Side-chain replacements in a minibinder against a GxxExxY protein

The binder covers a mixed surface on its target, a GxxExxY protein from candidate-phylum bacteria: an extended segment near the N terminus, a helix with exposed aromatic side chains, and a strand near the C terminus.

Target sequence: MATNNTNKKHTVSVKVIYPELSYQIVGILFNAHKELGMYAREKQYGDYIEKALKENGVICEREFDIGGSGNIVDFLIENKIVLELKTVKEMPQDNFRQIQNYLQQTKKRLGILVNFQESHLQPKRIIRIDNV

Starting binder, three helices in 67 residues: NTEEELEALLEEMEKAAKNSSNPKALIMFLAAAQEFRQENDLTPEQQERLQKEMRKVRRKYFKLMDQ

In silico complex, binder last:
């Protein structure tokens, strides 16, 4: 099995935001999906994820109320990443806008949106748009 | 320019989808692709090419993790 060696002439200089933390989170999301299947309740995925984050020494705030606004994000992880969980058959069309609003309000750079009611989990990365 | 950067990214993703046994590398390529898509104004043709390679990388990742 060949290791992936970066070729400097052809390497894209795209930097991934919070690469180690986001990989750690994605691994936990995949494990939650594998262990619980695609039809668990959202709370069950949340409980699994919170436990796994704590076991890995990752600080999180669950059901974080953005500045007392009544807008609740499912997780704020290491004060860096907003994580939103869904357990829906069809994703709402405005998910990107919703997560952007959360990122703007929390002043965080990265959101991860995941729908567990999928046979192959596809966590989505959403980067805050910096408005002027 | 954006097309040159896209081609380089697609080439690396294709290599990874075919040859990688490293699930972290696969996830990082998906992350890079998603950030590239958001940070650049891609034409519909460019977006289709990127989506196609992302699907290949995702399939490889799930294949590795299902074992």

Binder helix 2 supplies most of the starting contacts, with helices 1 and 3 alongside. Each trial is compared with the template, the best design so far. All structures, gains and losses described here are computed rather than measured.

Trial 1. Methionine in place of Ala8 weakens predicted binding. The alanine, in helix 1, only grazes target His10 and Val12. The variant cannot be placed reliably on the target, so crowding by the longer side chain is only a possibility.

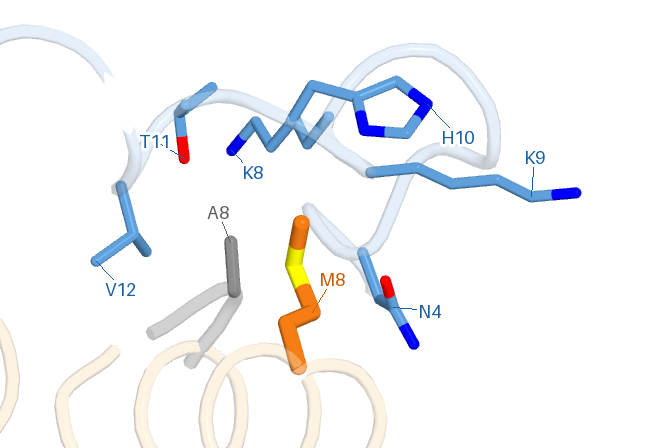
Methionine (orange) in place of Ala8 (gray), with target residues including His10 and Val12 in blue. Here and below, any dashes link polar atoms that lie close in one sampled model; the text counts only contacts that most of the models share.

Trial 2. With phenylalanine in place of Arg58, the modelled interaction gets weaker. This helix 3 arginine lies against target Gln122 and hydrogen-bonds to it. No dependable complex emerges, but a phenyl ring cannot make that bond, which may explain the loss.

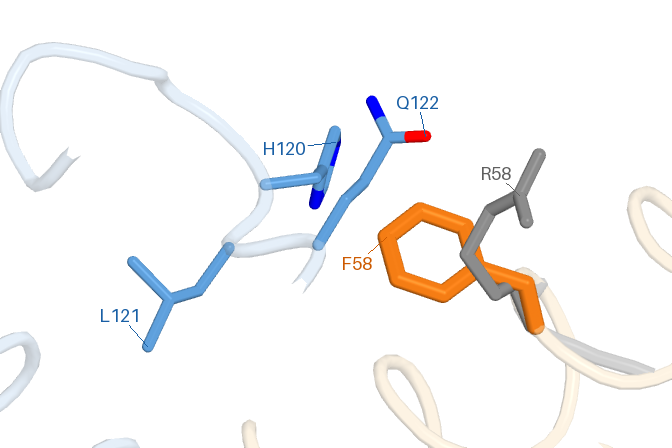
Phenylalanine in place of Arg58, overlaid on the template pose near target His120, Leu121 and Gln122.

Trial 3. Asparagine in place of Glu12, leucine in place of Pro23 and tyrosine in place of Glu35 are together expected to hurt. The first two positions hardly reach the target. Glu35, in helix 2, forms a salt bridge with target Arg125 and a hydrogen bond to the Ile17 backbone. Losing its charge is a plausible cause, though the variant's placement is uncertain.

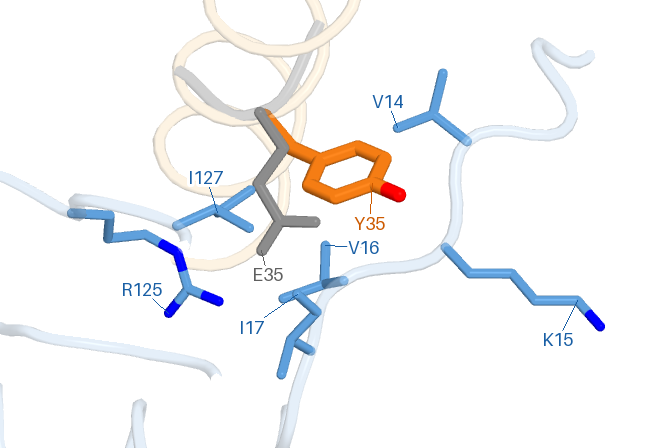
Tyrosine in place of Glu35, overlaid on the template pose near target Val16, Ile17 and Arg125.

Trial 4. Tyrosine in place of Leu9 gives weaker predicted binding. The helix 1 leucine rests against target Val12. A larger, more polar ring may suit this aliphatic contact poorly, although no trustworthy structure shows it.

*****

Omit the pictures, and quote the material above exactly as given.

▸ RESULT
Side-chain replacements in a minibinder against a GxxExxY protein

The binder covers a mixed surface on its target, a GxxExxY protein from candidate-phylum bacteria: an extended segment near the N terminus, a helix with exposed aromatic side chains, and a strand near the C terminus.

Target sequence: MATNNTNKKHTVSVKVIYPELSYQIVGILFNAHKELGMYAREKQYGDYIEKALKENGVICEREFDIGGSGNIVDFLIENKIVLELKTVKEMPQDNFRQIQNYLQQTKKRLGILVNFQESHLQPKRIIRIDNV

Starting binder, three helices in 67 residues: NTEEELEALLEEMEKAAKNSSNPKALIMFLAAAQEFRQENDLTPEQQERLQKEMRKVRRKYFKLMDQ

In silico complex, binder last:
């Protein structure tokens, strides 16, 4: 099995935001999906994820109320990443806008949106748009 | 320019989808692709090419993790 060696002439200089933390989170999301299947309740995925984050020494705030606004994000992880969980058959069309609003309000750079009611989990990365 | 950067990214993703046994590398390529898509104004043709390679990388990742 060949290791992936970066070729400097052809390497894209795209930097991934919070690469180690986001990989750690994605691994936990995949494990939650594998262990619980695609039809668990959202709370069950949340409980699994919170436990796994704590076991890995990752600080999180669950059901974080953005500045007392009544807008609740499912997780704020290491004060860096907003994580939103869904357990829906069809994703709402405005998910990107919703997560952007959360990122703007929390002043965080990265959101991860995941729908567990999928046979192959596809966590989505959403980067805050910096408005002027 | 954006097309040159896209081609380089697609080439690396294709290599990874075919040859990688490293699930972290696969996830990082998906992350890079998603950030590239958001940070650049891609034409519909460019977006289709990127989506196609992302699907290949995702399939490889799930294949590795299902074992």

Binder helix 2 supplies most of the starting contacts, with helices 1 and 3 alongside. Each trial is compared with the template, the best design so far. All structures, gains and losses described here are computed rather than measured.

Trial 1. Methionine in place of Ala8 weakens predicted binding. The alanine, in helix 1, only grazes target His10 and Val12. The variant cannot be placed reliably on the target, so crowding by the longer side chain is only a possibility.

Methionine (orange) in place of Ala8 (gray), with target residues including His10 and Val12 in blue. Here and below, any dashes link polar atoms that lie close in one sampled model; the text counts only contacts that most of the models share.

Trial 2. With phenylalanine in place of Arg58, the modelled interaction gets weaker. This helix 3 arginine lies against target Gln122 and hydrogen-bonds to it. No dependable complex emerges, but a phenyl ring cannot make that bond, which may explain the loss.

Phenylalanine in place of Arg58, overlaid on the template pose near target His120, Leu121 and Gln122.

Trial 3. Asparagine in place of Glu12, leucine in place of Pro23 and tyrosine in place of Glu35 are together expected to hurt. The first two positions hardly reach the target. Glu35, in helix 2, forms a salt bridge with target Arg125 and a hydrogen bond to the Ile17 backbone. Losing its charge is a plausible cause, though the variant's placement is uncertain.

Tyrosine in place of Glu35, overlaid on the template pose near target Val16, Ile17 and Arg125.

Trial 4. Tyrosine in place of Leu9 gives weaker predicted binding. The helix 1 leucine rests against target Val12. A larger, more polar ring may suit this aliphatic contact poorly, although no trustworthy structure shows it.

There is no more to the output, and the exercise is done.